Morning rejoinder on enhanced interrogation to an email list:
The contemporary intelligentsia, existing in a historical void and devoted to extravagant and conspicuous moral posturing, obviously will not countenance any (publicly-debated) form of coercive interrogation. The real answer is not to involve countless numbers of spoiled, pampered haute bourgeois Americans in these kinds of life and death decisions.
It is not America’s old lady cat lovers, her pansy leftwing bloggers, her Ethical Culture Society members, or her nice idealistic young coeds who have the knowledge, perspective, experience, and fortitude required to decide what is necessary to protect the lives of American civilians from terrorist plots and American soldiers in the field from primitive bloodthirsty fanatics. These kinds of decisions should be made in secret by the necessary rough men willing and able to do what needs to be done to allow the ethically concerned at home to sleep safe in their beds.
The great torture debate is just an anti-Bush Administration propaganda campaign which has successfully set off a grand series of echoes in the empty heads of our chattering classes. There has always been coercive interrogation. There will always be coercive interrogation when lives and the outcome of wars is at stake.
Sympathy for the likes of Khalid Sheikh Mohammed, who sawed off Daniel Pearl’s head with a dull knife and who played a principal planning role in the 9/11 attacks which very cruelly killed more than 3000 innocent American civilians, is absurd. He is a foreign enemy, an unlawful combatant, a systematic violator of every form of law and all the rules and customs of war, and a mass murderer. There is something seriously wrong with the moral outlook of people who have a problem with slapping him in the face, pouring water on his head, or frightening him into divulging information on his schemes and accomplices necessary to prevent further mass attacks.

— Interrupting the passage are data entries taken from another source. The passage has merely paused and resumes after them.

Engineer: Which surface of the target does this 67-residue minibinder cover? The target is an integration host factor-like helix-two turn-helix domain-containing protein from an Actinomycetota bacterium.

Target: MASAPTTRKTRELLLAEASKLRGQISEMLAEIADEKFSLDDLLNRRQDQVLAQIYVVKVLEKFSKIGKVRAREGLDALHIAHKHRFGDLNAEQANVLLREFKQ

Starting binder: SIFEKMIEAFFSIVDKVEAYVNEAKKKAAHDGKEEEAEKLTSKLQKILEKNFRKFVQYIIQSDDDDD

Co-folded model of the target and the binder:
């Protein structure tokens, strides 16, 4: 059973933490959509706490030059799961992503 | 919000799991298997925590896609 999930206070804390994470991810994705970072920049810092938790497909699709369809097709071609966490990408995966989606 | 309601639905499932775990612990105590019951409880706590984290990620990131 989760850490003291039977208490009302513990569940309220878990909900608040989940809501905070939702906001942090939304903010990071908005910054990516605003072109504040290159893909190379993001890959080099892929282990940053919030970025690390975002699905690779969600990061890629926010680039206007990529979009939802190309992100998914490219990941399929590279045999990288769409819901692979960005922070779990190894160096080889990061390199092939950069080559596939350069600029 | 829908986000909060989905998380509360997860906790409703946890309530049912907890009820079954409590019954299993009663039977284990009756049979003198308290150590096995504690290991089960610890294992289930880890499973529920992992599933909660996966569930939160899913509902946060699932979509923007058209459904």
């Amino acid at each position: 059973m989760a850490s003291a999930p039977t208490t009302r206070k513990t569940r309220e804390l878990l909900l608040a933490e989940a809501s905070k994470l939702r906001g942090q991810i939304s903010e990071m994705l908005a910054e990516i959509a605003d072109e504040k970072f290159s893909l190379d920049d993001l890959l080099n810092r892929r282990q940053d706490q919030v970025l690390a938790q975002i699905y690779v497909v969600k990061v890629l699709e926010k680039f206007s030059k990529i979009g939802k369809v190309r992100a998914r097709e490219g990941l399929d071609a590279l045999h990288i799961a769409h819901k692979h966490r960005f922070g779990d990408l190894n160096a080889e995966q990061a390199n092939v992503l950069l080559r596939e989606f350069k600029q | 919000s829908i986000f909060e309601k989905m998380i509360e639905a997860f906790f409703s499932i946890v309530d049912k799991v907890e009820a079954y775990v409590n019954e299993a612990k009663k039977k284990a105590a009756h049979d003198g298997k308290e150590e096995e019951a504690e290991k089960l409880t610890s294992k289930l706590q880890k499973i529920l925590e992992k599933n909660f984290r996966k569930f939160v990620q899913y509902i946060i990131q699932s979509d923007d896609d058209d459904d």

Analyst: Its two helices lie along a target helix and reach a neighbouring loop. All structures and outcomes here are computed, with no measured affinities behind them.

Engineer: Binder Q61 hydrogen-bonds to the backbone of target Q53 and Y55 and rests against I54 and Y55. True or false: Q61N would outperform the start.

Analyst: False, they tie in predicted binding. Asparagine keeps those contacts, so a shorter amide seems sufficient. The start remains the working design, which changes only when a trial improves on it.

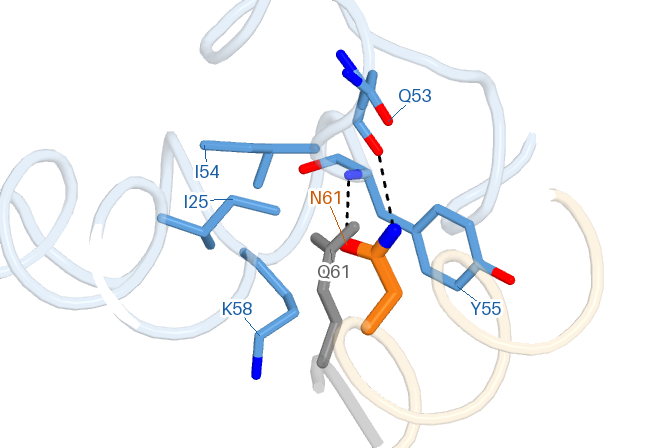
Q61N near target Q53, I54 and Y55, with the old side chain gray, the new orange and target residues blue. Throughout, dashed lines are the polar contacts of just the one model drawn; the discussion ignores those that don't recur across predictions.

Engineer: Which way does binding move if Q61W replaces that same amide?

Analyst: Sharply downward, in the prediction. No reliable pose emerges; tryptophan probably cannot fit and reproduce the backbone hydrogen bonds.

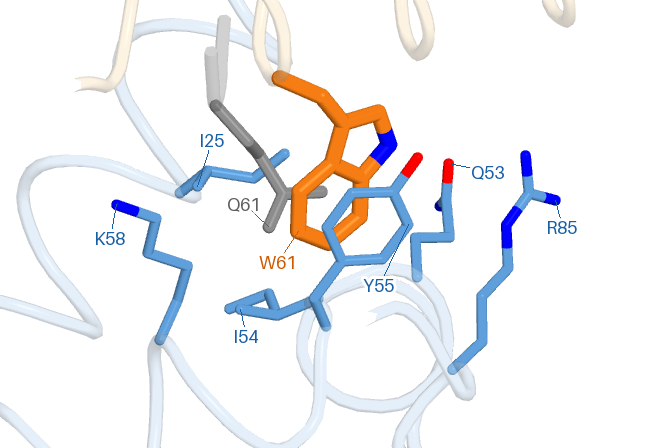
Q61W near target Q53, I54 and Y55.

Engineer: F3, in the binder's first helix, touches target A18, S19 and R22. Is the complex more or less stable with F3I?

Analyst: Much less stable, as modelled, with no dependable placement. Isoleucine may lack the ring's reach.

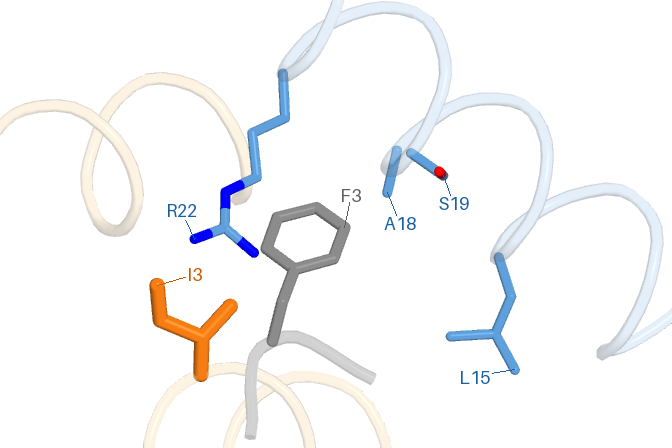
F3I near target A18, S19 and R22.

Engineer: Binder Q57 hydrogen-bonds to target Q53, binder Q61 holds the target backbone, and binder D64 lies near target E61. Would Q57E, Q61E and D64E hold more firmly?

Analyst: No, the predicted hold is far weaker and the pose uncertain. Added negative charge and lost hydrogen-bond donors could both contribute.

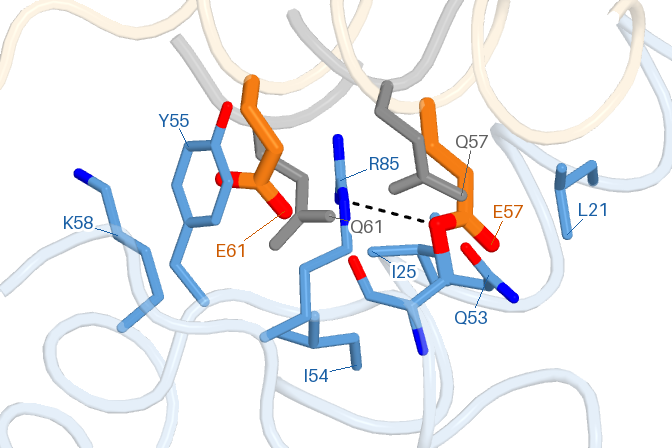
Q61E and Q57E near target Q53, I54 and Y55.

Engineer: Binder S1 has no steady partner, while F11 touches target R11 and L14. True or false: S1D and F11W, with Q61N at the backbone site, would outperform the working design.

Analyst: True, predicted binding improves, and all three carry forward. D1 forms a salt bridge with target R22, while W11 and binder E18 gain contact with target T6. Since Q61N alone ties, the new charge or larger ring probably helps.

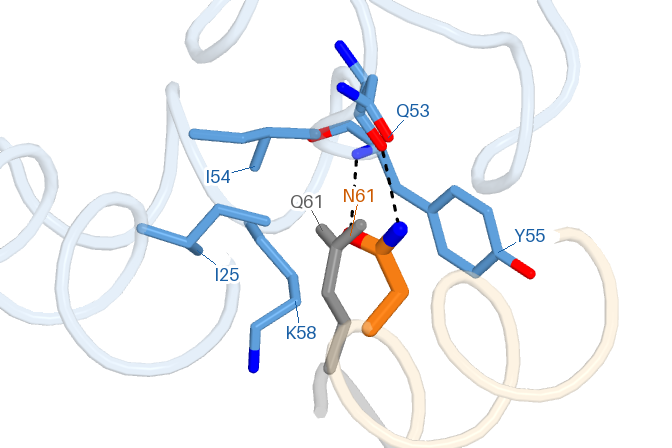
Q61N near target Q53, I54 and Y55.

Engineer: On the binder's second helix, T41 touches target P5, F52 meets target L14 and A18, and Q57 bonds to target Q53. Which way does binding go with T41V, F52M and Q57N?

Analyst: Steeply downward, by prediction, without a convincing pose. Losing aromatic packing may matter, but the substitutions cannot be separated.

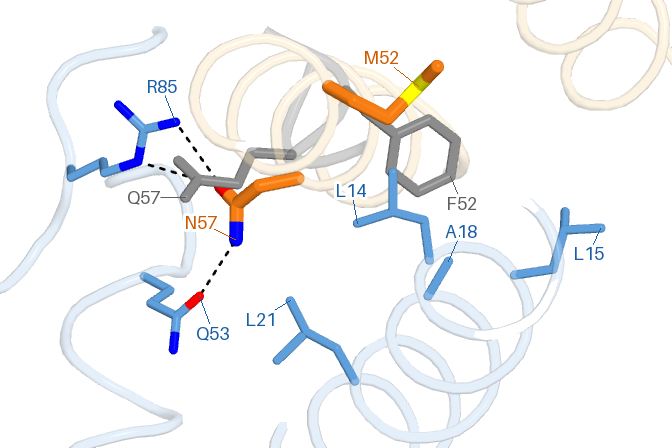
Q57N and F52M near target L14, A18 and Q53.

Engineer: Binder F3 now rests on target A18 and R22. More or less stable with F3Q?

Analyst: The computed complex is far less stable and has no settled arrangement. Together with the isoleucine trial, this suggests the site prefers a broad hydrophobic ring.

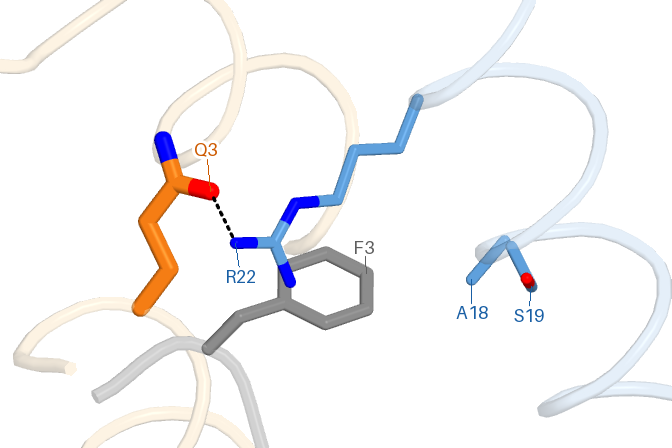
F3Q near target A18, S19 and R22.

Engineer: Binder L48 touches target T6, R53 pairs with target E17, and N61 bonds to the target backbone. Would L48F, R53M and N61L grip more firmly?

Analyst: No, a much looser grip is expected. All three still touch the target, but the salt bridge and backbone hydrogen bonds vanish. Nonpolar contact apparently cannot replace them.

Happily, now that the Obama Administration has eliminated any form of “enhanced” interrogation, we can console ourselves that the result will be no terrorist prisoners being taken, since they will have no value as information sources. And the philosopher can reflect that, if the result of our new, more edifying intelligence policies proves to be renewed successful attacks on US urban centers, well, those are the locations filled with sanctimonious democrat voters, aren’t they?